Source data
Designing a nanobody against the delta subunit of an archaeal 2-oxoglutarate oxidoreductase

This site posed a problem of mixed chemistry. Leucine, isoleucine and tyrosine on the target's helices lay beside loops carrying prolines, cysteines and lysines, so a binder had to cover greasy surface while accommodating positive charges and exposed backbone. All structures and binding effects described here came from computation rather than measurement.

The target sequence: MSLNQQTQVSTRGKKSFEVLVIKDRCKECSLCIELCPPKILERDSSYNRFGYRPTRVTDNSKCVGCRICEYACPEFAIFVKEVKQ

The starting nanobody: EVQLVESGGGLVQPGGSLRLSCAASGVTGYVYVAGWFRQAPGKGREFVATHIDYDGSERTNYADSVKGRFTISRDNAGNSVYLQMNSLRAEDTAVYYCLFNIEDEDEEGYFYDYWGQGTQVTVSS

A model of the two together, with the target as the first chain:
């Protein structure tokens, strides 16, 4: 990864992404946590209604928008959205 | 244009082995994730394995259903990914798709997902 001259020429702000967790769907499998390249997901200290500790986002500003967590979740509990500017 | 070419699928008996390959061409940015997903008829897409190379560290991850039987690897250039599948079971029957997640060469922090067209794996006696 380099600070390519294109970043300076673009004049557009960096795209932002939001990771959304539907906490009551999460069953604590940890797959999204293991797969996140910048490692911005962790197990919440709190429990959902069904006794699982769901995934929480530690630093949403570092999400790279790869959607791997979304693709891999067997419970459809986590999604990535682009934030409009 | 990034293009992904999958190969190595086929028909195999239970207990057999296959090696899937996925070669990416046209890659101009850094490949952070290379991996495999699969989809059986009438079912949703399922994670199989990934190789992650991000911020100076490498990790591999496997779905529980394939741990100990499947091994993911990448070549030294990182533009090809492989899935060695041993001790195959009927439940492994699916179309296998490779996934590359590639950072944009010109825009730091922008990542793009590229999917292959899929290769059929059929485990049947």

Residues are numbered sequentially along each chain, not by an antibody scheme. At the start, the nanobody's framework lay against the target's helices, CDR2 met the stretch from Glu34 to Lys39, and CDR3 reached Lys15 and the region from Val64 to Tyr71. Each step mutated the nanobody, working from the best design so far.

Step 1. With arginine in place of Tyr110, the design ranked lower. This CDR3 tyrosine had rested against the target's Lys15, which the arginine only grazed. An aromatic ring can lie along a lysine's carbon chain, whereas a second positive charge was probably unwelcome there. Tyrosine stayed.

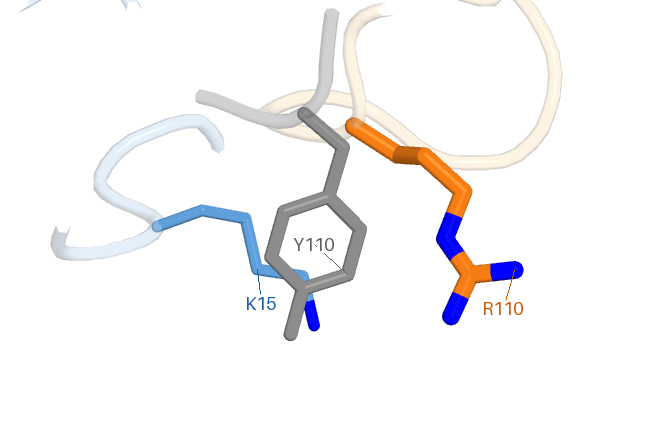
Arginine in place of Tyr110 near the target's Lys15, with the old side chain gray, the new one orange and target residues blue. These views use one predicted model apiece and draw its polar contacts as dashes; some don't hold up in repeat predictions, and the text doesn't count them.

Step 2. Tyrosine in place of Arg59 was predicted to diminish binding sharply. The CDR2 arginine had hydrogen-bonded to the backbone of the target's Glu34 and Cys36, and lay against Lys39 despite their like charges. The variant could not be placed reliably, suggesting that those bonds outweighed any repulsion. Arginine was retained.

> [EXERCISE DETAILS] Look back at the entries above. Retype the line with "structure tokens, strides", the line with "Residues are numbered", and all lines in between.

> [EXERCISE SOLUTION]
């Protein structure tokens, strides 16, 4: 990864992404946590209604928008959205 | 244009082995994730394995259903990914798709997902 001259020429702000967790769907499998390249997901200290500790986002500003967590979740509990500017 | 070419699928008996390959061409940015997903008829897409190379560290991850039987690897250039599948079971029957997640060469922090067209794996006696 380099600070390519294109970043300076673009004049557009960096795209932002939001990771959304539907906490009551999460069953604590940890797959999204293991797969996140910048490692911005962790197990919440709190429990959902069904006794699982769901995934929480530690630093949403570092999400790279790869959607791997979304693709891999067997419970459809986590999604990535682009934030409009 | 990034293009992904999958190969190595086929028909195999239970207990057999296959090696899937996925070669990416046209890659101009850094490949952070290379991996495999699969989809059986009438079912949703399922994670199989990934190789992650991000911020100076490498990790591999496997779905529980394939741990100990499947091994993911990448070549030294990182533009090809492989899935060695041993001790195959009927439940492994699916179309296998490779996934590359590639950072944009010109825009730091922008990542793009590229999917292959899929290769059929059929485990049947």

Residues are numbered sequentially along each chain, not by an antibody scheme. At the start, the nanobody's framework lay against the target's helices, CDR2 met the stretch from Glu34 to Lys39, and CDR3 reached Lys15 and the region from Val64 to Tyr71. Each step mutated the nanobody, working from the best design so far.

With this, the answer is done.